## Collection entries
========

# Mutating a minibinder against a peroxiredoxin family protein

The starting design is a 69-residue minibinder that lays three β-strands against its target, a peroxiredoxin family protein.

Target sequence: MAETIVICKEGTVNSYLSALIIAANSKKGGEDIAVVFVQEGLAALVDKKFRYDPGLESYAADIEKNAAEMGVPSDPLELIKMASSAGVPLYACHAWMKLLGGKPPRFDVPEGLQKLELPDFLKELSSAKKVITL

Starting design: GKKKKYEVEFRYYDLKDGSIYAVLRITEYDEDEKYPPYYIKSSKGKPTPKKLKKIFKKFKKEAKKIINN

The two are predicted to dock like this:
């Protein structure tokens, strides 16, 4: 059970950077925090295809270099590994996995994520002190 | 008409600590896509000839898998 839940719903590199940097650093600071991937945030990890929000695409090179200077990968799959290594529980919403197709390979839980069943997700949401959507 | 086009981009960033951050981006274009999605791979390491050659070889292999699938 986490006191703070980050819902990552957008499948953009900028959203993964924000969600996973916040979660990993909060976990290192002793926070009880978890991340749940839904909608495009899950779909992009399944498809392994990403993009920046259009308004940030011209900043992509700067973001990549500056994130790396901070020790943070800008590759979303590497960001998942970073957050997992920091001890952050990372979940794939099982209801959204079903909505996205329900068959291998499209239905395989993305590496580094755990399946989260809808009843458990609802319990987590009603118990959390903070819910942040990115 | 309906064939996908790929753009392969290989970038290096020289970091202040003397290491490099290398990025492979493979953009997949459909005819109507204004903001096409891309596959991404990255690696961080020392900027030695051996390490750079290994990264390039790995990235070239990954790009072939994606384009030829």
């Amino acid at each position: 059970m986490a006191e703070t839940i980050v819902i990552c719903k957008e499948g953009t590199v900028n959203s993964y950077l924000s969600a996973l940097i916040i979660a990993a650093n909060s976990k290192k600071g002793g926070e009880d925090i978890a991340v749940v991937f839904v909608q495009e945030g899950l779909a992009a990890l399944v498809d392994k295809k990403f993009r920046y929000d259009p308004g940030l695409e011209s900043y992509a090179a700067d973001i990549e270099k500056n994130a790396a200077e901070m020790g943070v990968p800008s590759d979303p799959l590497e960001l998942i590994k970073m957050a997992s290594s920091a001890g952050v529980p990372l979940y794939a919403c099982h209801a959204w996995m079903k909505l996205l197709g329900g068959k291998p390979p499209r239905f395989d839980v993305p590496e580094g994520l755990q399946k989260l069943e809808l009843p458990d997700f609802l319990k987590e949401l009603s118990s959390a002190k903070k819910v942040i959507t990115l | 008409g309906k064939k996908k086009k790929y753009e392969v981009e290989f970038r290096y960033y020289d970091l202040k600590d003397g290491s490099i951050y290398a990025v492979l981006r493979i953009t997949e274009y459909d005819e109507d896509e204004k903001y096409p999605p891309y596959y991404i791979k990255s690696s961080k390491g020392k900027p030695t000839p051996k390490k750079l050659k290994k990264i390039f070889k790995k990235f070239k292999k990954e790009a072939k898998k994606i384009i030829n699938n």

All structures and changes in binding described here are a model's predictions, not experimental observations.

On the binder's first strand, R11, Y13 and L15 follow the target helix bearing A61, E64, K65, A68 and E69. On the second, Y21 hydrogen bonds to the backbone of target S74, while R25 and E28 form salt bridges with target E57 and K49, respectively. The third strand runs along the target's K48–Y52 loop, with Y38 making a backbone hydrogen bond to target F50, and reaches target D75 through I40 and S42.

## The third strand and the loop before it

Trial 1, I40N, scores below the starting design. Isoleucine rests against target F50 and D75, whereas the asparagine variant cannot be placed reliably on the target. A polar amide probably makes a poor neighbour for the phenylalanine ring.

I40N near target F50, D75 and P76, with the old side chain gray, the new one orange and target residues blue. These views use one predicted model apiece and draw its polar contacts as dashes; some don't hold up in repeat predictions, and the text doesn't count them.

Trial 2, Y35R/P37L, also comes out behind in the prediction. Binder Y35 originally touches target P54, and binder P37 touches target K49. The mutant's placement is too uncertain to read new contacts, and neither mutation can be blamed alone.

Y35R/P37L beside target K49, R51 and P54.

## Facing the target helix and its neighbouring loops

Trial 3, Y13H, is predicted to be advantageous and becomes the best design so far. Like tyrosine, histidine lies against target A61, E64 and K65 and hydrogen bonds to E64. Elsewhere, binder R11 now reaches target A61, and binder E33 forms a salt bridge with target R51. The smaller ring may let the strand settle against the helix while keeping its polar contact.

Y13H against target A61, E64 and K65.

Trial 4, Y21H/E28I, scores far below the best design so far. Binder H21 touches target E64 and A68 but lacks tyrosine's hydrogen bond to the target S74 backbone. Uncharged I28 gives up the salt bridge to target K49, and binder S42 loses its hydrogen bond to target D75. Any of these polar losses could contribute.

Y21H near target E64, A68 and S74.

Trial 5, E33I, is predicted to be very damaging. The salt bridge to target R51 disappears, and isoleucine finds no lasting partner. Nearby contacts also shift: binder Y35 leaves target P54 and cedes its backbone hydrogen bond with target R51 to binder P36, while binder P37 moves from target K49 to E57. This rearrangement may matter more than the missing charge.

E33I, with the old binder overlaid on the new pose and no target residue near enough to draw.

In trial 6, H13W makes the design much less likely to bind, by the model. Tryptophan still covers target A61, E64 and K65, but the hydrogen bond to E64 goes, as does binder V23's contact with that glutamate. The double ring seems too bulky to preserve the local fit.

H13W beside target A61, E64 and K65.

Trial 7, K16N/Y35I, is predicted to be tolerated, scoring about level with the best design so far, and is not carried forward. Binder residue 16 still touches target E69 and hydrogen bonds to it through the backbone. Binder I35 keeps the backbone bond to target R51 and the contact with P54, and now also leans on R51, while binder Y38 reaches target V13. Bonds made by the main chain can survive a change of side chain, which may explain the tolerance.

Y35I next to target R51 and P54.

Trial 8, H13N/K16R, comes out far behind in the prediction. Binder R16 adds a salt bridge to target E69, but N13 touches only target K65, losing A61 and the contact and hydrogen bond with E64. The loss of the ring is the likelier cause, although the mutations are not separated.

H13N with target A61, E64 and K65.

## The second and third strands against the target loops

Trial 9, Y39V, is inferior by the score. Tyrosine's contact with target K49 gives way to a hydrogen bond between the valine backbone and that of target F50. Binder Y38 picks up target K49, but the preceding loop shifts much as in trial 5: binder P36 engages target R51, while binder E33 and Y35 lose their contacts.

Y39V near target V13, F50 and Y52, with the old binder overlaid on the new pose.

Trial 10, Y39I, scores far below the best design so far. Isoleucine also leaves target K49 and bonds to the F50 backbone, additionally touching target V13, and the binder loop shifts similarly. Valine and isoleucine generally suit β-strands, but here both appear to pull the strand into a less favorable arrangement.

========

## Required work
Determine how many lines above have the string "pose" and output nothing besides the count.

## Problem solution
2